— DATA TO EXAMINE —

★ ★ ★ ★ ★ ★ ★

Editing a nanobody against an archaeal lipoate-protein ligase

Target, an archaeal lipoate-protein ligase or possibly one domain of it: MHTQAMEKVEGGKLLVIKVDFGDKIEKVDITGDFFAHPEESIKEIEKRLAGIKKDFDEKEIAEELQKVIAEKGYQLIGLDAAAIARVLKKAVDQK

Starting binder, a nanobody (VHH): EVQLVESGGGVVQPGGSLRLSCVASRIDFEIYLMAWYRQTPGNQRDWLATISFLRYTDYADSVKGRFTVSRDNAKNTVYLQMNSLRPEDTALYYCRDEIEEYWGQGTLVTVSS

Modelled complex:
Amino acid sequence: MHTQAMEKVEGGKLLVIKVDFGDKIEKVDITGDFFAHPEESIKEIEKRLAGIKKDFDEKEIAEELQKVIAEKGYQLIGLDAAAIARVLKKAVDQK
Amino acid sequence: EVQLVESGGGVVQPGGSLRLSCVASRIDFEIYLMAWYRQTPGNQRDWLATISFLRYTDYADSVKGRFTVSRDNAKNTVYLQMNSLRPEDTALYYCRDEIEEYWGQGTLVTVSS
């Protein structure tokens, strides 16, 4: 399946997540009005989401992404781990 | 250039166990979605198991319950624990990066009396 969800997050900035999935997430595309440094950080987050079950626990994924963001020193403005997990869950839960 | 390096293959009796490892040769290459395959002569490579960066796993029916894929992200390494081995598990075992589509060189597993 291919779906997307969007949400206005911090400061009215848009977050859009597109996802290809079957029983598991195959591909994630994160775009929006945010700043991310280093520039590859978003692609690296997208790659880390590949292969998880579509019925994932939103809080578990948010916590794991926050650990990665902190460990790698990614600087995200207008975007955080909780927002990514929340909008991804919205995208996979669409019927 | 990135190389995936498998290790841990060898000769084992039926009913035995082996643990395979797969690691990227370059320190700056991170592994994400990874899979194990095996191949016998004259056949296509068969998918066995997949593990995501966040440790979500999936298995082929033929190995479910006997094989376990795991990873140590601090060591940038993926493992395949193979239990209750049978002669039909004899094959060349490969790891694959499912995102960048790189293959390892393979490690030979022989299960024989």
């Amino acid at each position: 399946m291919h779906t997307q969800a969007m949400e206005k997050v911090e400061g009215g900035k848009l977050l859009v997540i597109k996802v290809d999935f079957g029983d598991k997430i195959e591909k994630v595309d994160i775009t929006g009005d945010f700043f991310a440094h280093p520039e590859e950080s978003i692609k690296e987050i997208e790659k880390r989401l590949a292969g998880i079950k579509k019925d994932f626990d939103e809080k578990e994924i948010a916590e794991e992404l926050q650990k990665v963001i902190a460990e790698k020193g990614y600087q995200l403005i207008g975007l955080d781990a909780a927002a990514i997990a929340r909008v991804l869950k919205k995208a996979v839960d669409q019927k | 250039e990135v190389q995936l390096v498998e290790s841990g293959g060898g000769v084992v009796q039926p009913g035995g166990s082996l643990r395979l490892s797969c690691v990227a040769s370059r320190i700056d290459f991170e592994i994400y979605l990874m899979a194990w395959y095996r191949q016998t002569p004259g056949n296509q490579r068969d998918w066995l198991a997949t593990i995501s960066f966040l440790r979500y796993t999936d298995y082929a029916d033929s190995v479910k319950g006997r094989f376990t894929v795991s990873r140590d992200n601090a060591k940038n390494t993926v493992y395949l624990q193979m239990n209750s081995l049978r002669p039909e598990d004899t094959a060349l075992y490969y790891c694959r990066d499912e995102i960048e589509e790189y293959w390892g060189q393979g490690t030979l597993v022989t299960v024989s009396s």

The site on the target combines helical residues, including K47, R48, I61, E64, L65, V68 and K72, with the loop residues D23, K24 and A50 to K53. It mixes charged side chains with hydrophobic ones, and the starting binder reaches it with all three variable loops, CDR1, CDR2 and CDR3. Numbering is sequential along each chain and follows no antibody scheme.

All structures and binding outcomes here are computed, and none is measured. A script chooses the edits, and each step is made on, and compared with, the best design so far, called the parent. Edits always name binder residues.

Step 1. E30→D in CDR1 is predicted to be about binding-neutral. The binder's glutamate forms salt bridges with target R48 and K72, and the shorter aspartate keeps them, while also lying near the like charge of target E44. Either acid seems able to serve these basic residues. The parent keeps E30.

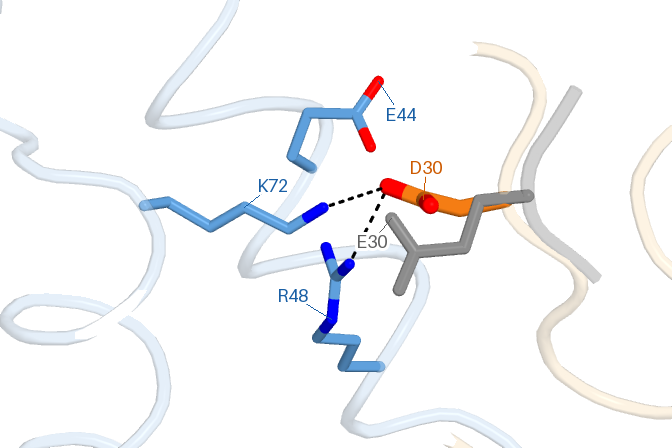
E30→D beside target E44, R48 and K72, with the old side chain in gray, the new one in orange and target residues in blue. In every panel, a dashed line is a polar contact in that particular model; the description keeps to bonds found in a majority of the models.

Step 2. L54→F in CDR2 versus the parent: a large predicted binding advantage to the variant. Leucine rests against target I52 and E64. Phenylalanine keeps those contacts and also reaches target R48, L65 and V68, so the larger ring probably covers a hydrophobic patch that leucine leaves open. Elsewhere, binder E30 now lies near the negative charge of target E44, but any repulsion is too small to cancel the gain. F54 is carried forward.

★ ★ ★ ★ ★ ★ ★

— WORK REQUIRED —
Beginning at the top of the records above, transcribe each line exactly up to and including the line that holds "structure tokens, strides".

— OUTPUT FOR THIS EXERCISE —
Editing a nanobody against an archaeal lipoate-protein ligase

Target, an archaeal lipoate-protein ligase or possibly one domain of it: MHTQAMEKVEGGKLLVIKVDFGDKIEKVDITGDFFAHPEESIKEIEKRLAGIKKDFDEKEIAEELQKVIAEKGYQLIGLDAAAIARVLKKAVDQK

Starting binder, a nanobody (VHH): EVQLVESGGGVVQPGGSLRLSCVASRIDFEIYLMAWYRQTPGNQRDWLATISFLRYTDYADSVKGRFTVSRDNAKNTVYLQMNSLRPEDTALYYCRDEIEEYWGQGTLVTVSS

Modelled complex:
Amino acid sequence: MHTQAMEKVEGGKLLVIKVDFGDKIEKVDITGDFFAHPEESIKEIEKRLAGIKKDFDEKEIAEELQKVIAEKGYQLIGLDAAAIARVLKKAVDQK
Amino acid sequence: EVQLVESGGGVVQPGGSLRLSCVASRIDFEIYLMAWYRQTPGNQRDWLATISFLRYTDYADSVKGRFTVSRDNAKNTVYLQMNSLRPEDTALYYCRDEIEEYWGQGTLVTVSS
């Protein structure tokens, strides 16, 4: 399946997540009005989401992404781990 | 250039166990979605198991319950624990990066009396 969800997050900035999935997430595309440094950080987050079950626990994924963001020193403005997990869950839960 | 390096293959009796490892040769290459395959002569490579960066796993029916894929992200390494081995598990075992589509060189597993 291919779906997307969007949400206005911090400061009215848009977050859009597109996802290809079957029983598991195959591909994630994160775009929006945010700043991310280093520039590859978003692609690296997208790659880390590949292969998880579509019925994932939103809080578990948010916590794991926050650990990665902190460990790698990614600087995200207008975007955080909780927002990514929340909008991804919205995208996979669409019927 | 990135190389995936498998290790841990060898000769084992039926009913035995082996643990395979797969690691990227370059320190700056991170592994994400990874899979194990095996191949016998004259056949296509068969998918066995997949593990995501966040440790979500999936298995082929033929190995479910006997094989376990795991990873140590601090060591940038993926493992395949193979239990209750049978002669039909004899094959060349490969790891694959499912995102960048790189293959390892393979490690030979022989299960024989």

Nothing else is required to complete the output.